S’est-il senti proche de ceux-ci, par une enfance compliquée par la perte de sa nounou à 4 ans, le décès de son parrain sous ses yeux à 12 ans, l’autoritarisme sarcastique d’une gouvernante, la froideur et les absences de son père, la faible disponibilité de sa mère et un séjour dès son plus jeune âge dans un internat associant violence psychologique et châtiments corporels ? Il dira en effet de son enfance qu’elle l’a suffisamment blessé, même s’il n’en est pas sorti brisé.
L’importance d’une relation positive à autrui
Cela étant, il serait trop rapide d’en conclure qu’il a été un enfant maltraité et que c’est un manque d’attention et de soutien de la part de ses proches qui l’a conduit à élaborer la théorie de l’attachement.
Certes, il ne rencontrait sa mère qu’une heure par jour, mais celle-ci se consacrait alors totalement à ses enfants, dans une ambiance détendue et ludique. La correspondance qu’il a entretenue par la suite avec elle montre que leurs liens étaient profonds, qu’il pouvait lui exprimer librement ses émotions, aborder toute sorte de sujets sans contrainte, c’est-à-dire le contraire même du type de contact qu’entretient un enfant évitant avec une mère distante et indisponible. Quant à l’absence de son père, elle était compensée par des relations proches avec d’autres hommes de sa famille, et l’autorité de celui-ci a été suffisamment souple et compréhensive pour qu’il ne contraigne pas ses fils à poursuivre dans la voie militaire, par exemple.
Par ailleurs, si le jeune Bowlby vit aussi mal son placement en internat, c’est qu’il avait vécu auparavant dans un univers protecteur, en contraste avec les violences subies dans cette école. C’est donc parce qu’il a vécu une enfance faite de joies et de peines, de soutien et d’abandon, de proximité et de distance, de compréhension, de complicité avec les uns et de violences et d’humiliations avec les autres, qu’il s’est trouvé à même de ressentir l’importance fondamentale d’une relation positive à autrui et la nocivité, la douleur, de l’absence de celle-ci.

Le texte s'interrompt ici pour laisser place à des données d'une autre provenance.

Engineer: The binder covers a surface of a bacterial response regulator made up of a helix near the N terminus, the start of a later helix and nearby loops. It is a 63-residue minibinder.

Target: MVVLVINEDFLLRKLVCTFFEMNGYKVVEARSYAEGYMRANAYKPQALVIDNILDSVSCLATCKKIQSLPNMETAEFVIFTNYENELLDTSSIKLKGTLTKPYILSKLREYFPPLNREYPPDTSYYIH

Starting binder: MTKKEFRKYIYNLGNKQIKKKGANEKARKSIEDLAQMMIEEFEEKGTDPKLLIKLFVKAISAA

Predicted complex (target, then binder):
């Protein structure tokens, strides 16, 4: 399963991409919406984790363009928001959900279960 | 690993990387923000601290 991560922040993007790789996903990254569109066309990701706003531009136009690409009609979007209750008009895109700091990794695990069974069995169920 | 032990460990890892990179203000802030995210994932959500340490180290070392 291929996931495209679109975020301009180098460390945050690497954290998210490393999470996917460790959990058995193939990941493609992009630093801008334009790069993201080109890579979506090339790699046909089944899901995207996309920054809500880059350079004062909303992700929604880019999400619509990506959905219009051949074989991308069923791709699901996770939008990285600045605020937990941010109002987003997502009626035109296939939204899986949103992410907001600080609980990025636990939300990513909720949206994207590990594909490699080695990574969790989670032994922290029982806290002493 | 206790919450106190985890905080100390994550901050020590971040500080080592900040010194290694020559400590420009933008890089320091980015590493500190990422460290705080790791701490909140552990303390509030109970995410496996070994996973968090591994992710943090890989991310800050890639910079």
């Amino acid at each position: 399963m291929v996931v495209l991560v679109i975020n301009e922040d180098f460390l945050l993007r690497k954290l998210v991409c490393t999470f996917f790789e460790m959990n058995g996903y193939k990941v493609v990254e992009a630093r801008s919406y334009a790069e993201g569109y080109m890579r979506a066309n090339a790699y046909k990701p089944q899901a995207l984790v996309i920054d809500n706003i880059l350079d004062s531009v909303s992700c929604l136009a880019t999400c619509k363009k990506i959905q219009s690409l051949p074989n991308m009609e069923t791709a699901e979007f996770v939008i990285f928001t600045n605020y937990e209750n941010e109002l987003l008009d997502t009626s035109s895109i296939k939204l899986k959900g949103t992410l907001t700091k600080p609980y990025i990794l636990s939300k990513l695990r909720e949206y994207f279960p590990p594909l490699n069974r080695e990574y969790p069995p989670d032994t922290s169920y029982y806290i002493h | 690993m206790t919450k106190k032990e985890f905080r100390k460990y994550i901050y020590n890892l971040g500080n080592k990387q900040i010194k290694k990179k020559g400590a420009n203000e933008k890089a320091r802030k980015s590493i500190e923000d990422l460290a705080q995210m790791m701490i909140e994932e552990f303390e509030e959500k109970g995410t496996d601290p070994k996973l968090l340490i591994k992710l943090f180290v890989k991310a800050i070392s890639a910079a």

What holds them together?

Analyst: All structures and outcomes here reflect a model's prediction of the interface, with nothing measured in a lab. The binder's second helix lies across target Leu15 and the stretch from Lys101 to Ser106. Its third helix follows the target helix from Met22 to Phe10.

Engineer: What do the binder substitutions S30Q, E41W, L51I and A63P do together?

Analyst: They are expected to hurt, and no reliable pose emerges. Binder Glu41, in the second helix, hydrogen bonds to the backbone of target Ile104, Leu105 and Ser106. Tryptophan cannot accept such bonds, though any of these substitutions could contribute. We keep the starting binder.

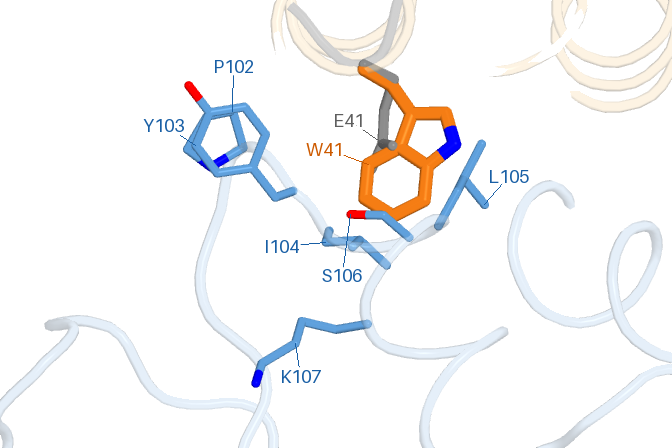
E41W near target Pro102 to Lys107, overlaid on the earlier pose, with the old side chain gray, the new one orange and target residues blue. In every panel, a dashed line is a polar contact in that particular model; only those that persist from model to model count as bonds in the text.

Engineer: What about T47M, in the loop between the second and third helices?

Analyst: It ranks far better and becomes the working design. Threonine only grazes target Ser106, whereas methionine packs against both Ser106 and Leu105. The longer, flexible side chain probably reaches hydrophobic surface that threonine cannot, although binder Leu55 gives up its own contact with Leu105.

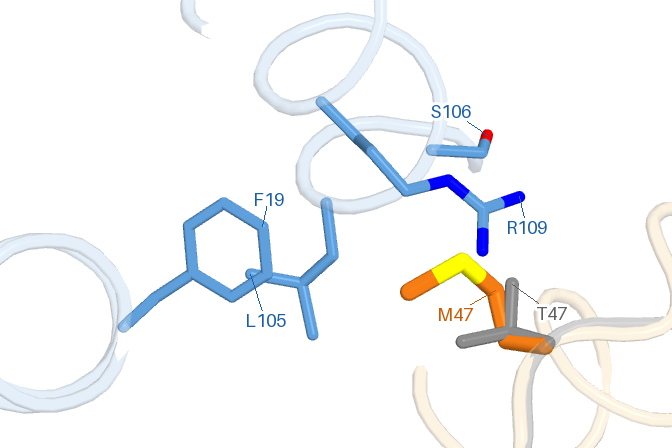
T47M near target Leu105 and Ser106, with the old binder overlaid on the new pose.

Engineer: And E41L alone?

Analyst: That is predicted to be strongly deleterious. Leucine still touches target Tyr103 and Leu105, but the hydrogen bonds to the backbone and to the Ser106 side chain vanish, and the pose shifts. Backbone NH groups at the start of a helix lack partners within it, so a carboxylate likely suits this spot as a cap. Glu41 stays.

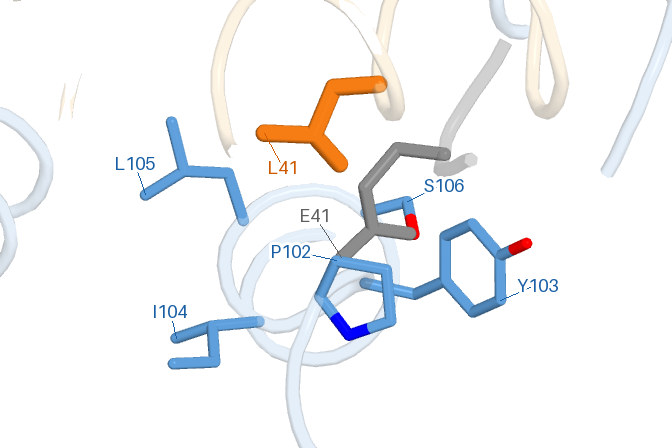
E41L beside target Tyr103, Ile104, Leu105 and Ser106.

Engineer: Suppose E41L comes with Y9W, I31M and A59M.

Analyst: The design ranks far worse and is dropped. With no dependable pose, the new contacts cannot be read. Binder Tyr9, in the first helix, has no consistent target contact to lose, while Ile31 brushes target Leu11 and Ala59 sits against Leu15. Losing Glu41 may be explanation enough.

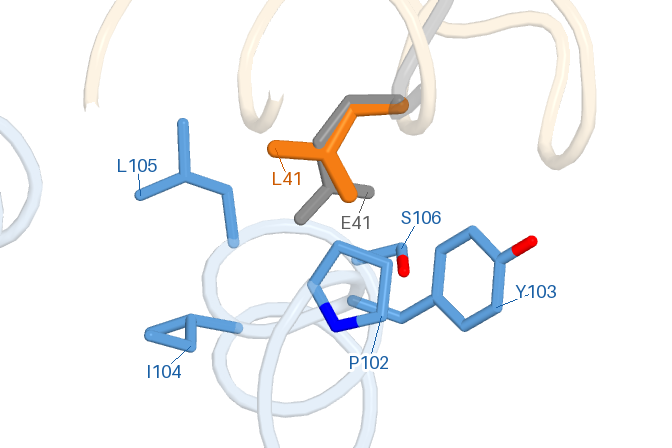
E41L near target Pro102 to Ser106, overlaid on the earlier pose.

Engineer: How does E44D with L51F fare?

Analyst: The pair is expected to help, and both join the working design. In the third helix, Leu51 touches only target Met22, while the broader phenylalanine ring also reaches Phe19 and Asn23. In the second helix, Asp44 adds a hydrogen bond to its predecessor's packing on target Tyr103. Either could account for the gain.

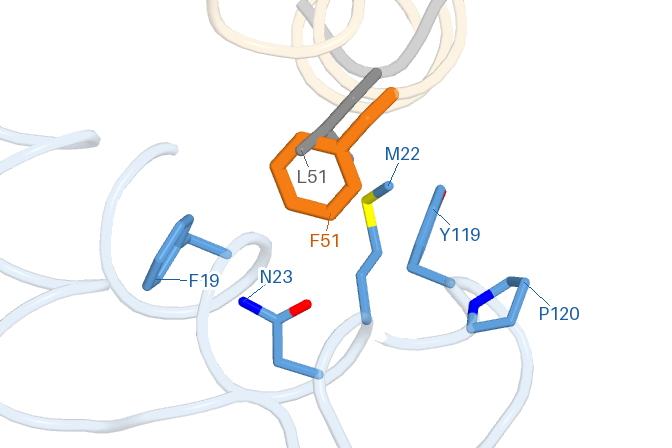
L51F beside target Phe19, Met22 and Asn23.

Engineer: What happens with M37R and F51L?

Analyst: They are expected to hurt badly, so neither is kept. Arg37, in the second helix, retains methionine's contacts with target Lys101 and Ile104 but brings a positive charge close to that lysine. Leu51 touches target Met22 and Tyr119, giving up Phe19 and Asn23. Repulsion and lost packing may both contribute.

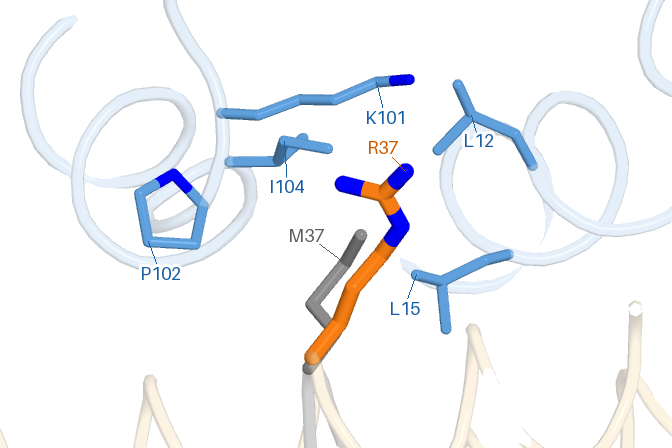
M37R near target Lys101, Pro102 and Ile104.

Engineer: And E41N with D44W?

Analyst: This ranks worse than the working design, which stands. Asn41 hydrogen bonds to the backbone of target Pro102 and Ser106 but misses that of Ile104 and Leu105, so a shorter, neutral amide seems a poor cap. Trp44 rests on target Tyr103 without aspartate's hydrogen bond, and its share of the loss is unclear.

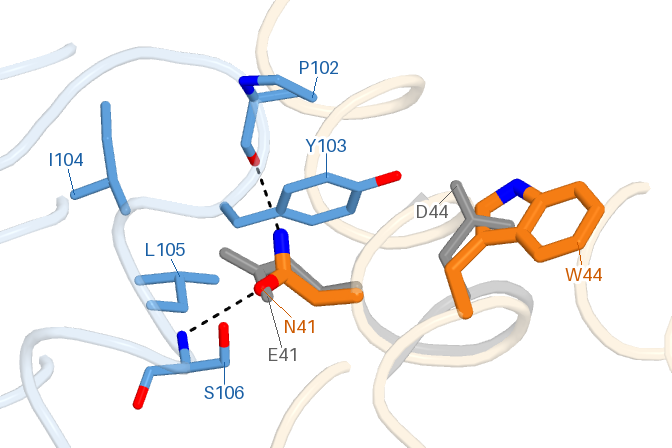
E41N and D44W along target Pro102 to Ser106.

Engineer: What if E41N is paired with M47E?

Très tôt, en effet, il s’est intéressé aux caractéristiques environnementales présidant au développement de la personnalité ou, autrement dit, à ce qui, dans les relations familiales, forge la perception que l’enfant a de lui-même, d’autrui et du monde qui l’entoure, perception qu’il a tendance à conserver une fois adulte. Dans les établissements spécialisés où Bowlby enseignait, avant de reprendre ses études et de devenir pédopsychiatre et psychanalyste, il avait, à plusieurs reprises, été intrigué par l’attitude de certains petits pensionnaires, en apparence totalement imperméables aux louanges comme aux critiques et aux punitions, et qui semblaient indifférents à l’établissement de liens, avec leurs pairs comme avec les adultes. Les autres éducateurs, ainsi que certains chercheurs dont il avait croisé la route lors de ses études en psychologie, étaient tout à fait persuadés qu’une telle attitude, associée à des troubles de la personnalité, voire à la délinquance, apparaissait chez l’enfant en conséquence de mauvais traitements psychiques. Il pouvait s’agir des suites d’un abandon physique, par décès de la figure maternante par exemple et/ou d’abandon psychique pur, par rejet de l’enfant et ce que l’on appelle aujourd’hui les négligences ou les abus affectifs.
Une fois ses diplômes en poche et une fois établi en tant que psychiatre et psychanalyste d’adultes comme d’enfants, Bowlby s’est attelé à comprendre l’origine des névroses, des psychoses et des troubles de la personnalité. Convaincu de l’origine familiale de ces perturbations, il a mis en place les premières thérapies conjointes mère-enfant, ainsi que des thérapies familiales où il rassemblait parents, fratrie, voire grands-parents lorsque c’était possible, afin de tenter de faire évoluer un système relationnel nocif pour les participants, sans se limiter au « malade » désigné.